(RECORDS SUPPLIED)

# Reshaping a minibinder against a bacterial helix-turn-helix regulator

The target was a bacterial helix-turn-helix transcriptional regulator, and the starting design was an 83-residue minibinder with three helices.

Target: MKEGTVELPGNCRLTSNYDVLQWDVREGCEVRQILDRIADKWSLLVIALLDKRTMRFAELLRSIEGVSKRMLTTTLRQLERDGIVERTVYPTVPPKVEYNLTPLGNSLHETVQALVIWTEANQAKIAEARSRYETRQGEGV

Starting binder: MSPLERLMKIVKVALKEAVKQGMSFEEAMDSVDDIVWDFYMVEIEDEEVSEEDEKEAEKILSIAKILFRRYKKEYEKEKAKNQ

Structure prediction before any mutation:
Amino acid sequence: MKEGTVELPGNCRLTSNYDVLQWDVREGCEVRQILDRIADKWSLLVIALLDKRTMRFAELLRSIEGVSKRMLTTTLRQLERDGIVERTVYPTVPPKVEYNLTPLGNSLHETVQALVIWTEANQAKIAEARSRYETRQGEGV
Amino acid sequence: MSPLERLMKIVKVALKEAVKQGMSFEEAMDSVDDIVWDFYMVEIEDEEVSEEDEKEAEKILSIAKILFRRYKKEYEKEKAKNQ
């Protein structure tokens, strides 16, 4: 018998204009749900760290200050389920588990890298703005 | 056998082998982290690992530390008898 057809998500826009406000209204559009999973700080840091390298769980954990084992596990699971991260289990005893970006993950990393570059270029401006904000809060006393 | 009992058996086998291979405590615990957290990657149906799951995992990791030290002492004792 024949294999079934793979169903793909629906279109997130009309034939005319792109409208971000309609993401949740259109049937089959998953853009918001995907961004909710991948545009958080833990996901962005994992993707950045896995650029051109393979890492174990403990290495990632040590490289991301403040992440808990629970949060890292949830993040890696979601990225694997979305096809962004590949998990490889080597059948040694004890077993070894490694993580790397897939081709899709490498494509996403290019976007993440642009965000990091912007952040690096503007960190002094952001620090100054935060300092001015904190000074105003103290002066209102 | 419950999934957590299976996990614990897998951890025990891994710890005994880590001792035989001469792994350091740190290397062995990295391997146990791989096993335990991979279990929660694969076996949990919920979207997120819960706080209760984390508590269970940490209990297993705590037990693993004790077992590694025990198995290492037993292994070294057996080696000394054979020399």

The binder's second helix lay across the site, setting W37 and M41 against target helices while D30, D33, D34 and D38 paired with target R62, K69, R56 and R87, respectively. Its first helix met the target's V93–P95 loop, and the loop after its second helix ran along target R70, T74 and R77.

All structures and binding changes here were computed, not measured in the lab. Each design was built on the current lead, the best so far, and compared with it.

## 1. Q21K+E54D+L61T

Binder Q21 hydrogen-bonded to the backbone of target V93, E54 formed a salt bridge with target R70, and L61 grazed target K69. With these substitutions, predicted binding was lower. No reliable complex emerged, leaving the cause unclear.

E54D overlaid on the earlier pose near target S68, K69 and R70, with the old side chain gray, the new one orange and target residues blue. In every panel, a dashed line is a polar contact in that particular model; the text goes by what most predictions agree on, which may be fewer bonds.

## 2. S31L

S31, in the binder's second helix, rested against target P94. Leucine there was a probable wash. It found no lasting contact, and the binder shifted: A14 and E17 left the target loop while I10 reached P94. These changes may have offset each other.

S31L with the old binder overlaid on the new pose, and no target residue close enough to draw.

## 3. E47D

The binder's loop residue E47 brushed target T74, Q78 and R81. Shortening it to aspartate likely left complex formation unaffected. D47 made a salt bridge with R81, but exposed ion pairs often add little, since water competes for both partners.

(End RECORDS SUPPLIED)

GOAL OF THE EXERCISE
Every entry, from first to last, should be written out exactly.

REPLY
# Reshaping a minibinder against a bacterial helix-turn-helix regulator

The target was a bacterial helix-turn-helix transcriptional regulator, and the starting design was an 83-residue minibinder with three helices.

Target: MKEGTVELPGNCRLTSNYDVLQWDVREGCEVRQILDRIADKWSLLVIALLDKRTMRFAELLRSIEGVSKRMLTTTLRQLERDGIVERTVYPTVPPKVEYNLTPLGNSLHETVQALVIWTEANQAKIAEARSRYETRQGEGV

Starting binder: MSPLERLMKIVKVALKEAVKQGMSFEEAMDSVDDIVWDFYMVEIEDEEVSEEDEKEAEKILSIAKILFRRYKKEYEKEKAKNQ

Structure prediction before any mutation:
Amino acid sequence: MKEGTVELPGNCRLTSNYDVLQWDVREGCEVRQILDRIADKWSLLVIALLDKRTMRFAELLRSIEGVSKRMLTTTLRQLERDGIVERTVYPTVPPKVEYNLTPLGNSLHETVQALVIWTEANQAKIAEARSRYETRQGEGV
Amino acid sequence: MSPLERLMKIVKVALKEAVKQGMSFEEAMDSVDDIVWDFYMVEIEDEEVSEEDEKEAEKILSIAKILFRRYKKEYEKEKAKNQ
């Protein structure tokens, strides 16, 4: 018998204009749900760290200050389920588990890298703005 | 056998082998982290690992530390008898 057809998500826009406000209204559009999973700080840091390298769980954990084992596990699971991260289990005893970006993950990393570059270029401006904000809060006393 | 009992058996086998291979405590615990957290990657149906799951995992990791030290002492004792 024949294999079934793979169903793909629906279109997130009309034939005319792109409208971000309609993401949740259109049937089959998953853009918001995907961004909710991948545009958080833990996901962005994992993707950045896995650029051109393979890492174990403990290495990632040590490289991301403040992440808990629970949060890292949830993040890696979601990225694997979305096809962004590949998990490889080597059948040694004890077993070894490694993580790397897939081709899709490498494509996403290019976007993440642009965000990091912007952040690096503007960190002094952001620090100054935060300092001015904190000074105003103290002066209102 | 419950999934957590299976996990614990897998951890025990891994710890005994880590001792035989001469792994350091740190290397062995990295391997146990791989096993335990991979279990929660694969076996949990919920979207997120819960706080209760984390508590269970940490209990297993705590037990693993004790077992590694025990198995290492037993292994070294057996080696000394054979020399």

The binder's second helix lay across the site, setting W37 and M41 against target helices while D30, D33, D34 and D38 paired with target R62, K69, R56 and R87, respectively. Its first helix met the target's V93–P95 loop, and the loop after its second helix ran along target R70, T74 and R77.

All structures and binding changes here were computed, not measured in the lab. Each design was built on the current lead, the best so far, and compared with it.

## 1. Q21K+E54D+L61T

Binder Q21 hydrogen-bonded to the backbone of target V93, E54 formed a salt bridge with target R70, and L61 grazed target K69. With these substitutions, predicted binding was lower. No reliable complex emerged, leaving the cause unclear.

E54D overlaid on the earlier pose near target S68, K69 and R70, with the old side chain gray, the new one orange and target residues blue. In every panel, a dashed line is a polar contact in that particular model; the text goes by what most predictions agree on, which may be fewer bonds.

## 2. S31L

S31, in the binder's second helix, rested against target P94. Leucine there was a probable wash. It found no lasting contact, and the binder shifted: A14 and E17 left the target loop while I10 reached P94. These changes may have offset each other.

S31L with the old binder overlaid on the new pose, and no target residue close enough to draw.

## 3. E47D

The binder's loop residue E47 brushed target T74, Q78 and R81. Shortening it to aspartate likely left complex formation unaffected. D47 made a salt bridge with R81, but exposed ion pairs often add little, since water competes for both partners.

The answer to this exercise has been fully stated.